Register to our Google group causalitychallenge to keep informed!
DATA FORMAT: We provide a sample data donation. The data format is explained in the README file.
USE OF DATA: By submitting data, the data donors agree to put their data in the public domain and grant unrestricted use of their data, subject to being given proper credit. The organizers intend to run the best ranking methods of track 2 on donated data to infer potentially new causal relationships. The results will be made available to the data donors to make scientific discoveries and write their paper. The data donors are allowed to withhold the variable names and the truth values of the causal relationships until their paper is published.

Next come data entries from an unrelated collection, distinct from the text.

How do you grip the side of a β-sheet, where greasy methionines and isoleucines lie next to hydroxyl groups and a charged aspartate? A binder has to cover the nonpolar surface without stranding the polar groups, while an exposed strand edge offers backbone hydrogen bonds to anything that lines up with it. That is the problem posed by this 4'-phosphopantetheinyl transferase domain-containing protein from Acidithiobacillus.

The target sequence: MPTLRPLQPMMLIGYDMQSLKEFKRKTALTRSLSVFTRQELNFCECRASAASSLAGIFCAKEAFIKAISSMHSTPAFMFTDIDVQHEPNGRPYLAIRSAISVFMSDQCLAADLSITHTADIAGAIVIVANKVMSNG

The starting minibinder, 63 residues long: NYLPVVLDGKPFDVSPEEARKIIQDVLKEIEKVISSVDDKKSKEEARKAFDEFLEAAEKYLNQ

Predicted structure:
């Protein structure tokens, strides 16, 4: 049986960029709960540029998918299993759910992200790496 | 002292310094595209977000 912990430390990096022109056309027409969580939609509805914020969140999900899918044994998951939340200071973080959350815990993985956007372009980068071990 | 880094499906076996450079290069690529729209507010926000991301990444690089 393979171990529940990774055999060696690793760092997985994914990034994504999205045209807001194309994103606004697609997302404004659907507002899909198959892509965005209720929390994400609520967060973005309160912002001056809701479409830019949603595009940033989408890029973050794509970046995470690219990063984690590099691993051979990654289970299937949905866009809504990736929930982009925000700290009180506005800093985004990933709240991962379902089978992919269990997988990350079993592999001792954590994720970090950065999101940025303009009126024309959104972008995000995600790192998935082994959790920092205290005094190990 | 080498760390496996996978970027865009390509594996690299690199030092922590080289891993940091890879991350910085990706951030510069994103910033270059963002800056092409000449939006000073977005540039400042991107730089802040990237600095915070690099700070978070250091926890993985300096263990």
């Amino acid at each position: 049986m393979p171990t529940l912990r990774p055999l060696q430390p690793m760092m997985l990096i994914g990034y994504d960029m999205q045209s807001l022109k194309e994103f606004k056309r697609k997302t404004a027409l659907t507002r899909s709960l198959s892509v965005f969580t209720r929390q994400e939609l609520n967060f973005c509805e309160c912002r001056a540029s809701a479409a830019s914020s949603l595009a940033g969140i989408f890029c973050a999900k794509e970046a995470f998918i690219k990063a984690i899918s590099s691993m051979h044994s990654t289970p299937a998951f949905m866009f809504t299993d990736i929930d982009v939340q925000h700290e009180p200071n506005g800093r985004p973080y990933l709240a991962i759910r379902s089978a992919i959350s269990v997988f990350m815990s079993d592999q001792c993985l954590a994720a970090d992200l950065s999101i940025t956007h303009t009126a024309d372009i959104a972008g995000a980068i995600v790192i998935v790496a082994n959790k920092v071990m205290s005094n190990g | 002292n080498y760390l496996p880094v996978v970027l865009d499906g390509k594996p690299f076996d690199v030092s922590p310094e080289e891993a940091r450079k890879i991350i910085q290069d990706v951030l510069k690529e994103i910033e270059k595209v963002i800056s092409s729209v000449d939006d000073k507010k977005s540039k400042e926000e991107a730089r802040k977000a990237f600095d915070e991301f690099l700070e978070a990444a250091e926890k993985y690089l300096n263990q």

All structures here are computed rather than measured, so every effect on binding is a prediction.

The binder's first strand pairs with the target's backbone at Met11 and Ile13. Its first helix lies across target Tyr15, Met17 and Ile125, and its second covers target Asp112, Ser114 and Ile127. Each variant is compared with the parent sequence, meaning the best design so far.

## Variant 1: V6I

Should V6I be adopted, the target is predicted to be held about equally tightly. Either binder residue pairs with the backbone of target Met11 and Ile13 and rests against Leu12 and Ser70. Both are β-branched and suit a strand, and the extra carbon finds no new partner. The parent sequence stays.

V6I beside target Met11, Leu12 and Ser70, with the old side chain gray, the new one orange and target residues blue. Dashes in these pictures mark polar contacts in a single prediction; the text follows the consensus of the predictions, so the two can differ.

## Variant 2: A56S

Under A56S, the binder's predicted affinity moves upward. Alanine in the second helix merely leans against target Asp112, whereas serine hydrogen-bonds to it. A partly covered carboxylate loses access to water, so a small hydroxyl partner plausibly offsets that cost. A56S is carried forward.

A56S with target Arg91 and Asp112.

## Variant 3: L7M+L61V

SUBMISSION METHOD: Email your data with your coordinates and a brief description to causality@chalearn.org before Friday May 17, 2013.
DATA PROVIDED: See the data page.
SUBMISSIONS: Submissions for track 2 are handled by the Kaggle website, both for predictions and software. We provide a sample csv file containing prediction results. We also provide sample Matlab code and sample Python code. The prediction results should be formatted in the following way: each line represents a variable pair. The pair identifier is followed by a comma then the prediction:
valid1, 0.23 valid2, -0.001 ... valid2642, 2.8 test1, -29 test2, 1.4 .... test7892, 100Large positive predictions indicate confidence in A->B, small negative predictions confidence in A<-B. Values near zero mean that neither causal relationship can be detected with confidence (there may be a dependency that can be explained by a common cause or no dependency at all).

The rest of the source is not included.